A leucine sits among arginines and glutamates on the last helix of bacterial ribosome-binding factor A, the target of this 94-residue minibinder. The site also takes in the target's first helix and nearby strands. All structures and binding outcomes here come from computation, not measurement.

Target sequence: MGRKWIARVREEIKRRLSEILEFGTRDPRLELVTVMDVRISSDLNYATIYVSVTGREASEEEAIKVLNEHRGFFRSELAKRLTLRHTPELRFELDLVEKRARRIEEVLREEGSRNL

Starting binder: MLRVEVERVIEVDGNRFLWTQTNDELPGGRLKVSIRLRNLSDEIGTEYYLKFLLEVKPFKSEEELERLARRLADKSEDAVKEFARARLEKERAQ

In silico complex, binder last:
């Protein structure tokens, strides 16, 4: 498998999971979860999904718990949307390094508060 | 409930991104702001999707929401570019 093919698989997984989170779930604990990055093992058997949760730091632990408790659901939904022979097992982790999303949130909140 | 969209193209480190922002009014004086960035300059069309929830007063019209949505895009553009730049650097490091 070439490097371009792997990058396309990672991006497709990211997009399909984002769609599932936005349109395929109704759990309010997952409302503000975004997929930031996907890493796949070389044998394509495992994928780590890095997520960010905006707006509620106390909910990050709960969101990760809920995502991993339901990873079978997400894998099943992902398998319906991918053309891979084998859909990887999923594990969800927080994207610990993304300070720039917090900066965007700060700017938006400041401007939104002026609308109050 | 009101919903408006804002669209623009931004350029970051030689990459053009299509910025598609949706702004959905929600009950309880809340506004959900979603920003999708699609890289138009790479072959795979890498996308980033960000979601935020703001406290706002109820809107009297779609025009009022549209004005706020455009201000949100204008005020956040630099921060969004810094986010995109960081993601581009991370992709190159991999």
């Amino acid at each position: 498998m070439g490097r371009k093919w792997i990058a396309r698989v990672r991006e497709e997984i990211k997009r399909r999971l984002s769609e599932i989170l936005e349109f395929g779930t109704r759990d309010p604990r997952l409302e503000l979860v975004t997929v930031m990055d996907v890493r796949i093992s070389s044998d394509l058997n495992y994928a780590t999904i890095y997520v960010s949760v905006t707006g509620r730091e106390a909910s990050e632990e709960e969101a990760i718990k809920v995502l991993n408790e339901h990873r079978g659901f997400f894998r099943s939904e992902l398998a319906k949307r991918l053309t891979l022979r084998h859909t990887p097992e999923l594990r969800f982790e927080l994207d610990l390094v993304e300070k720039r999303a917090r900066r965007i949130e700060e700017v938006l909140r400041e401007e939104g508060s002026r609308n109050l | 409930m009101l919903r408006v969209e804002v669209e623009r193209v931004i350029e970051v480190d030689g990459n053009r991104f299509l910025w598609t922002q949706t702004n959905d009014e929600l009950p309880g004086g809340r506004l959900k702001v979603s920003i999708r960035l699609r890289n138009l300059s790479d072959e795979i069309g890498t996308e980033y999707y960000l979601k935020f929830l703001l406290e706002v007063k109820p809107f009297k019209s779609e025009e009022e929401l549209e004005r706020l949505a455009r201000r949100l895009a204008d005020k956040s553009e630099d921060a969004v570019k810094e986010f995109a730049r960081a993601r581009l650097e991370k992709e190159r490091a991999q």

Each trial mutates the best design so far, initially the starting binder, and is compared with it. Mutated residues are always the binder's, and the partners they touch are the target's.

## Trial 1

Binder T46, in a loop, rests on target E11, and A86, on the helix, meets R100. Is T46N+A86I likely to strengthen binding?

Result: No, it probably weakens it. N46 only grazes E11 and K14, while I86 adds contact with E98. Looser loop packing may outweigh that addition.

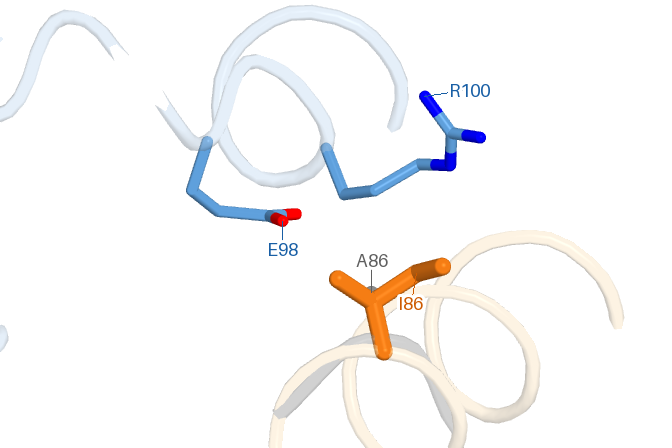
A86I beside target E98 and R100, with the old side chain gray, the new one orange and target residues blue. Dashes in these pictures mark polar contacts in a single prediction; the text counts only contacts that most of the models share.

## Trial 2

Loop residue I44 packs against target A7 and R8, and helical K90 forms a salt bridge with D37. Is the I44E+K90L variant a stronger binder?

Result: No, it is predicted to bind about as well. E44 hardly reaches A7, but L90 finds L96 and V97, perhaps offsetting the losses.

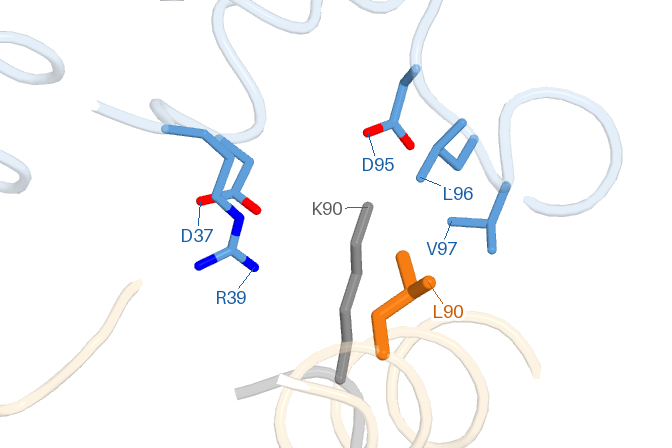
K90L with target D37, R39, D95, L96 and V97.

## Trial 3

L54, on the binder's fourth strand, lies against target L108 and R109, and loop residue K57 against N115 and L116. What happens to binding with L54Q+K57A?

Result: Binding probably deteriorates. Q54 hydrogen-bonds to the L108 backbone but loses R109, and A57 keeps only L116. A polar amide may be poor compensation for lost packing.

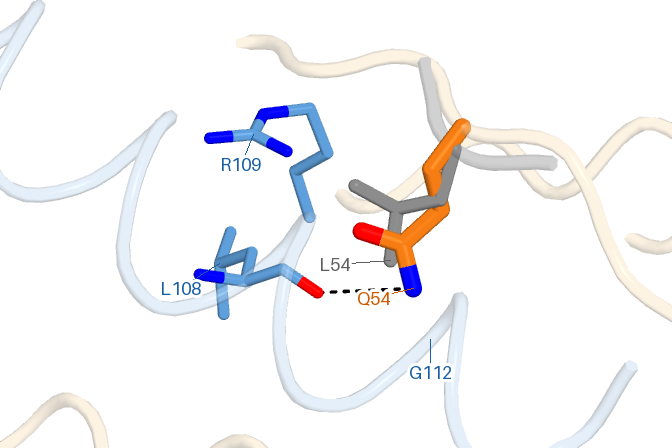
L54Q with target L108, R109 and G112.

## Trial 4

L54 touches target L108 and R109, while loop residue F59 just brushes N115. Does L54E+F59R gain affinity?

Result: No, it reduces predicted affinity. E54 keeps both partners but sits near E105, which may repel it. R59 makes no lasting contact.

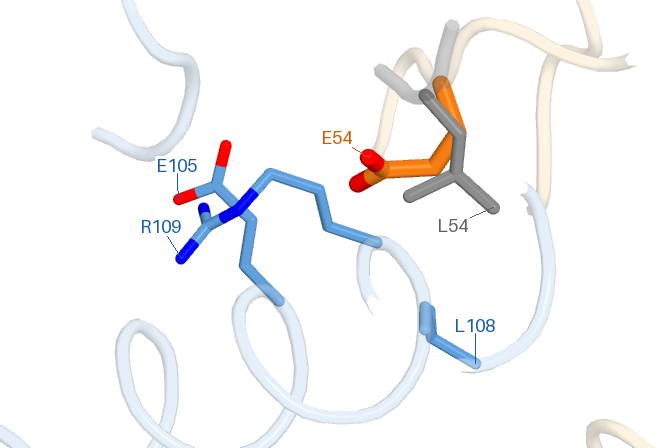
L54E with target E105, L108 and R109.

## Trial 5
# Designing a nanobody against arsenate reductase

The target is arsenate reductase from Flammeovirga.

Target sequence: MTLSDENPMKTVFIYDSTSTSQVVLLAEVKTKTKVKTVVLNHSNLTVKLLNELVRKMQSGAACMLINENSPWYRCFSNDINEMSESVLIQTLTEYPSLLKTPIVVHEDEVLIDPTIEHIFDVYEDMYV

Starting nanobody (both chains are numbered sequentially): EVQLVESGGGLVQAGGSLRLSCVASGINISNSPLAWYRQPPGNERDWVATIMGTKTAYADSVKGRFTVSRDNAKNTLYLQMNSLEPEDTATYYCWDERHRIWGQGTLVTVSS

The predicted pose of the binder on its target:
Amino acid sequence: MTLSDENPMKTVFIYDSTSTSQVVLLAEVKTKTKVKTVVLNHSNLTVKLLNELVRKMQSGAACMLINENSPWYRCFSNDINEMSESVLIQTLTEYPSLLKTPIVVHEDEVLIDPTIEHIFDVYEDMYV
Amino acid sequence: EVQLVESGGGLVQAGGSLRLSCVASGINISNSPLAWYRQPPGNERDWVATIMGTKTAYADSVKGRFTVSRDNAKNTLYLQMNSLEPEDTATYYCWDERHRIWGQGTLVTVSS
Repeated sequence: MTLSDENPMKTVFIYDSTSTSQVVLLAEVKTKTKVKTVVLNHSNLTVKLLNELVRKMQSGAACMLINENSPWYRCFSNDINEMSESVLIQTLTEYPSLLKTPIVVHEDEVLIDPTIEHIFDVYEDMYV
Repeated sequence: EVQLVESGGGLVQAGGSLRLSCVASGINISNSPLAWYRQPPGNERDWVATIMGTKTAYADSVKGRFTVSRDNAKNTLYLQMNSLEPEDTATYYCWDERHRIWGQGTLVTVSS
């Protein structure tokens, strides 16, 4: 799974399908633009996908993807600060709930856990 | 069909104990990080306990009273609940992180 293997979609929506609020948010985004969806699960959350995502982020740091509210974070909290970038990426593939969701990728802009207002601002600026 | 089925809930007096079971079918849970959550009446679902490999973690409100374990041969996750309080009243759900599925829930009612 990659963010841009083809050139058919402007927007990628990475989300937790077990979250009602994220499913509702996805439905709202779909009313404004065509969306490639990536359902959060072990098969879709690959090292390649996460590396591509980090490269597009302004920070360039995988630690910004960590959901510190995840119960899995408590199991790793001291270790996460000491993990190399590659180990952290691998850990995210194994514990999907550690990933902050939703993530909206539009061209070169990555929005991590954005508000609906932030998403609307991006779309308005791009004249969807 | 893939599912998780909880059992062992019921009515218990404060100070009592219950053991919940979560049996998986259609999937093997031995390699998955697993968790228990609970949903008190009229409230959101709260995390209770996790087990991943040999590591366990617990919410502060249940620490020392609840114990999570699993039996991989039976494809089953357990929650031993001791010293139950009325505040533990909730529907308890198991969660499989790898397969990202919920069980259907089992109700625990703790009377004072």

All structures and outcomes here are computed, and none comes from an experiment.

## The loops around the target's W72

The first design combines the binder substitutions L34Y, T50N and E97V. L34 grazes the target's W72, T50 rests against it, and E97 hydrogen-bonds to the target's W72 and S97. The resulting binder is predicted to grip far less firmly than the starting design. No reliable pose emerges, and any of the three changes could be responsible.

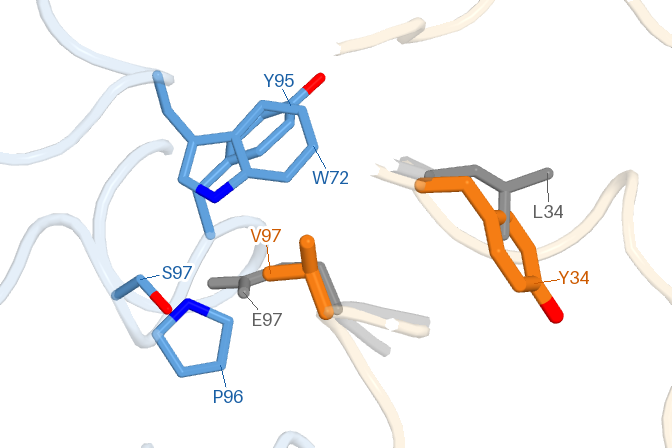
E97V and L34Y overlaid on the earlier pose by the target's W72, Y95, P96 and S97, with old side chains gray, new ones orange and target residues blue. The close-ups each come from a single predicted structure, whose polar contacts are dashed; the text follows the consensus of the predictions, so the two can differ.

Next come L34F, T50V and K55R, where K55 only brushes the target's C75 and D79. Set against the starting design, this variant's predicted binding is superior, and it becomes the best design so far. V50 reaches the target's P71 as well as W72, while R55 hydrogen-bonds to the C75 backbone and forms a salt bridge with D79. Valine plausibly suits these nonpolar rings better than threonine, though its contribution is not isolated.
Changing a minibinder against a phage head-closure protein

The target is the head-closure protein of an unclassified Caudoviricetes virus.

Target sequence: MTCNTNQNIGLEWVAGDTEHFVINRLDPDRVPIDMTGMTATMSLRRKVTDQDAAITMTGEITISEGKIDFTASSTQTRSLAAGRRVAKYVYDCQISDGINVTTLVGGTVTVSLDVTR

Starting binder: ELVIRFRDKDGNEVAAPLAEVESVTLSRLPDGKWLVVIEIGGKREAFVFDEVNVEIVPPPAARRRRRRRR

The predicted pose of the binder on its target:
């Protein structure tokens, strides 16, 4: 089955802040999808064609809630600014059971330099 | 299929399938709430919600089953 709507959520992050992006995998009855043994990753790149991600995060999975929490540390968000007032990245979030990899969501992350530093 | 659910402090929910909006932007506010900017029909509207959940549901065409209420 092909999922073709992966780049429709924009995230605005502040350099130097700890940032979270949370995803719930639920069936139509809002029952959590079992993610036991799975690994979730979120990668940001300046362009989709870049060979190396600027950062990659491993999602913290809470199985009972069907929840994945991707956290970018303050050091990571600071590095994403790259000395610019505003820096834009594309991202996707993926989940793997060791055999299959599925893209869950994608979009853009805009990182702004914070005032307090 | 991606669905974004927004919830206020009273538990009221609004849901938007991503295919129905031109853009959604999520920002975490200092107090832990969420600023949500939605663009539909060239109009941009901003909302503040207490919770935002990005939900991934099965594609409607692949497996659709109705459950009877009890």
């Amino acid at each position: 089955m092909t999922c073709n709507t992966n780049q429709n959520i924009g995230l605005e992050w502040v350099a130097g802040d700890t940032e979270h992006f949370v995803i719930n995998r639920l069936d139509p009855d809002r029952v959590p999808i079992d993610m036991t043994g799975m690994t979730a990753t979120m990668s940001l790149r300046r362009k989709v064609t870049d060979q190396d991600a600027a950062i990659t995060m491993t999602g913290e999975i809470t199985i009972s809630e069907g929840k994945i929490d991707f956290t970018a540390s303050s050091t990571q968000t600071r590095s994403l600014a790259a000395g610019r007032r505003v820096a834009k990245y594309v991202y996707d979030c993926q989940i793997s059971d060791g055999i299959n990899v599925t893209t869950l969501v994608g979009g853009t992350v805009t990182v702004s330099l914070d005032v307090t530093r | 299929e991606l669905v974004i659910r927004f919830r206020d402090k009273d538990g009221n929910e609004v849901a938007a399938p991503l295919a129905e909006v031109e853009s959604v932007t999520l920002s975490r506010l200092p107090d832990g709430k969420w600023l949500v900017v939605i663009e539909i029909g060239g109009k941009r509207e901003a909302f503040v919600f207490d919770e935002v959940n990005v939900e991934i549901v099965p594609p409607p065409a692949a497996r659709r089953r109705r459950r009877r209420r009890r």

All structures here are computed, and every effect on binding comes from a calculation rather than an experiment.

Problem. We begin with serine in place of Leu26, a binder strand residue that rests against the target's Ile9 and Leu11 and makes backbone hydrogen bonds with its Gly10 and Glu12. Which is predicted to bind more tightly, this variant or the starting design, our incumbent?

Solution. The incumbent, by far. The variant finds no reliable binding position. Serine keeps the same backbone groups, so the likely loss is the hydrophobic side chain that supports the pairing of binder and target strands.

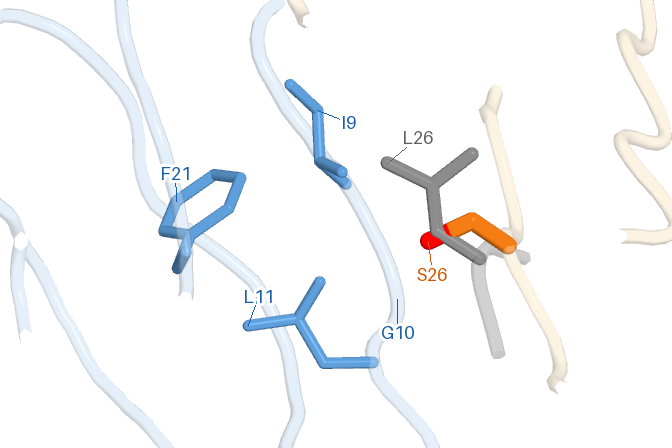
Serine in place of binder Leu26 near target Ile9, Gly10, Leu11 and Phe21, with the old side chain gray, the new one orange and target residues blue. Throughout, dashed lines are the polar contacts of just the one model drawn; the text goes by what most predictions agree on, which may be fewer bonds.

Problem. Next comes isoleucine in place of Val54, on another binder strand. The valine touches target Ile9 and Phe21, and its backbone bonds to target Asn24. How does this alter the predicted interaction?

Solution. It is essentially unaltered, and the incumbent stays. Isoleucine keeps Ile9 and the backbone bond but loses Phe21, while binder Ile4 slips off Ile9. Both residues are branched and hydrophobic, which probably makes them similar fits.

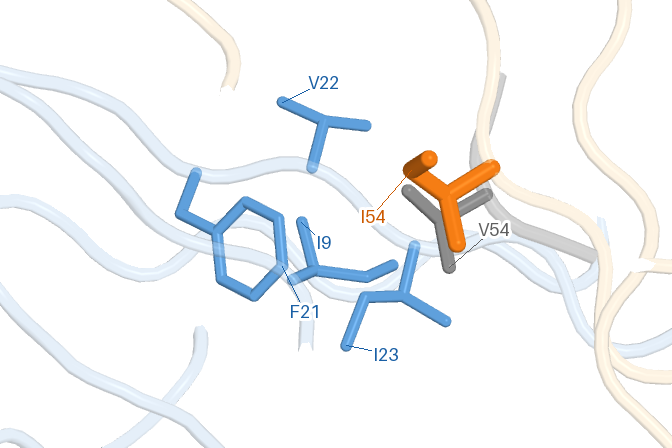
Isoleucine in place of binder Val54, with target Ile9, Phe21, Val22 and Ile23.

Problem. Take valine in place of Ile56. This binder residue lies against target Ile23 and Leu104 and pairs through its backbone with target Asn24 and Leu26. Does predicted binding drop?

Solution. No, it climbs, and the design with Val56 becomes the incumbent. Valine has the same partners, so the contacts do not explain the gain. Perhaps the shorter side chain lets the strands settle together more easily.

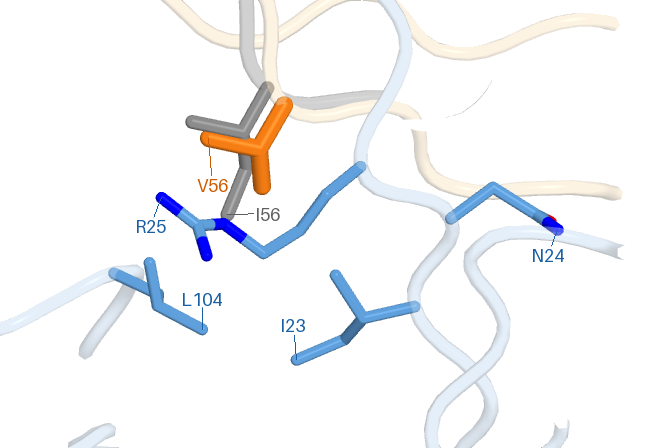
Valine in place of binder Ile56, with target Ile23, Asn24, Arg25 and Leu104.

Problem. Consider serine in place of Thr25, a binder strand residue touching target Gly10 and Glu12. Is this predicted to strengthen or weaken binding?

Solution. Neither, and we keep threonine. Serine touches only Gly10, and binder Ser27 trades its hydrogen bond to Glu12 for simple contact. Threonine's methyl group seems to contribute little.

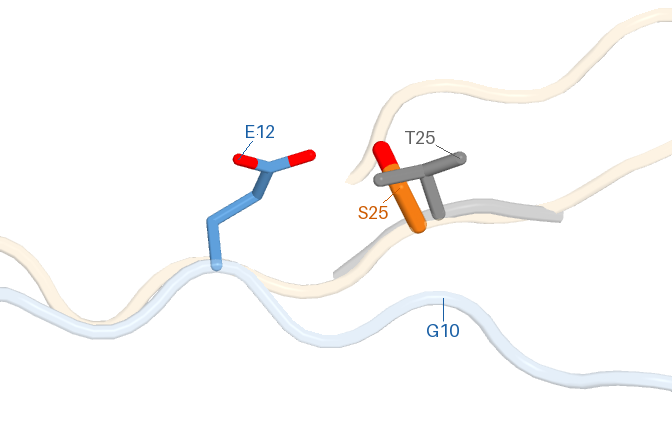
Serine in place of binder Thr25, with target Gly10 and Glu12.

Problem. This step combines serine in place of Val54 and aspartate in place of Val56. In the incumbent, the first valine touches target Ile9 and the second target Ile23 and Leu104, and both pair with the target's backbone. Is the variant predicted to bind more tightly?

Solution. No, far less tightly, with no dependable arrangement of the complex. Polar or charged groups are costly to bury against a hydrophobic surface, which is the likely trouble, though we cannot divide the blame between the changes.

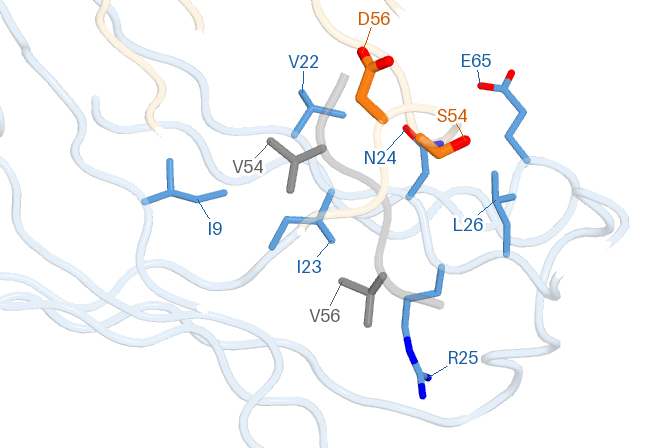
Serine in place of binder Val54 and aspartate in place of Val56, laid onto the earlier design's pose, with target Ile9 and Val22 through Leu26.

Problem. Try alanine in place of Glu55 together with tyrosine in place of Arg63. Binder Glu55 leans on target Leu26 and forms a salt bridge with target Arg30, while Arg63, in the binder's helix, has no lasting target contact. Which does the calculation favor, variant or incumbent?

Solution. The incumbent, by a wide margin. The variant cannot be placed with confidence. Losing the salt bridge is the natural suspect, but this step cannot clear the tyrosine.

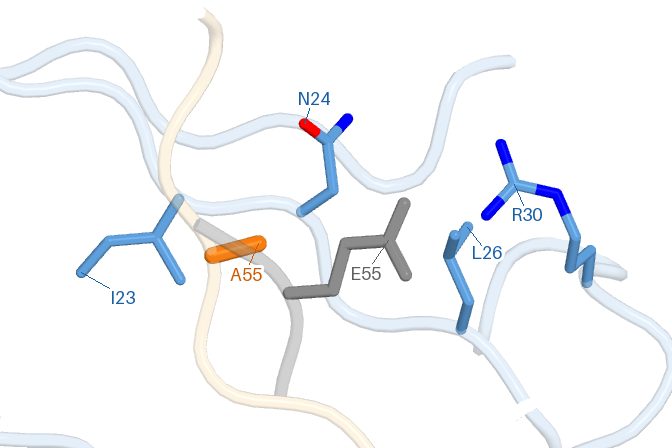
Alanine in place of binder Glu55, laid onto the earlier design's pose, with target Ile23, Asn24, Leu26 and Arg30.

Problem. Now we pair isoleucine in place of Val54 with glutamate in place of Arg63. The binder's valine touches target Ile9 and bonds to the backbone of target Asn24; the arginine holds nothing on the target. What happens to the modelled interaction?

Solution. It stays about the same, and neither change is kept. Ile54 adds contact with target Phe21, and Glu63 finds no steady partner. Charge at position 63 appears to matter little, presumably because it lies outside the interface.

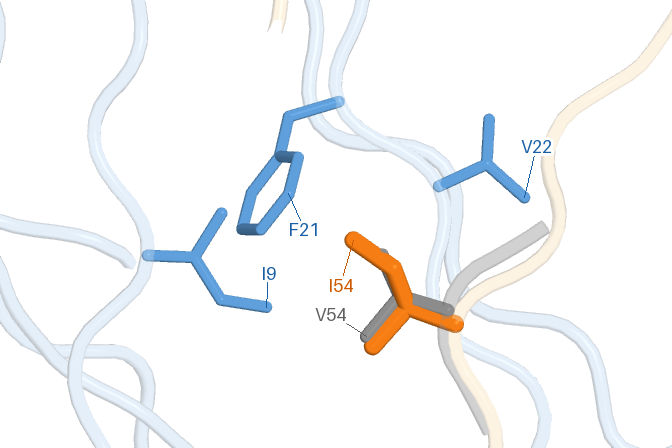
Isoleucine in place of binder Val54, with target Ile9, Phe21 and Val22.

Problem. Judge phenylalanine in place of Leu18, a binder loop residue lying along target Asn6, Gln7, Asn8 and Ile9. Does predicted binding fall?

Assigned task
Using the material above, transcribe exactly the lines from the one holding "Solution. No, it" to the one holding "Solution. No, far", both ends kept. Do not carry over any pictures.

Answer for this exercise
Solution. No, it climbs, and the design with Val56 becomes the incumbent. Valine has the same partners, so the contacts do not explain the gain. Perhaps the shorter side chain lets the strands settle together more easily.

Valine in place of binder Ile56, with target Ile23, Asn24, Arg25 and Leu104.

Problem. Consider serine in place of Thr25, a binder strand residue touching target Gly10 and Glu12. Is this predicted to strengthen or weaken binding?

Solution. Neither, and we keep threonine. Serine touches only Gly10, and binder Ser27 trades its hydrogen bond to Glu12 for simple contact. Threonine's methyl group seems to contribute little.

Serine in place of binder Thr25, with target Gly10 and Glu12.

Problem. This step combines serine in place of Val54 and aspartate in place of Val56. In the incumbent, the first valine touches target Ile9 and the second target Ile23 and Leu104, and both pair with the target's backbone. Is the variant predicted to bind more tightly?

Solution. No, far less tightly, with no dependable arrangement of the complex. Polar or charged groups are costly to bury against a hydrophobic surface, which is the likely trouble, though we cannot divide the blame between the changes.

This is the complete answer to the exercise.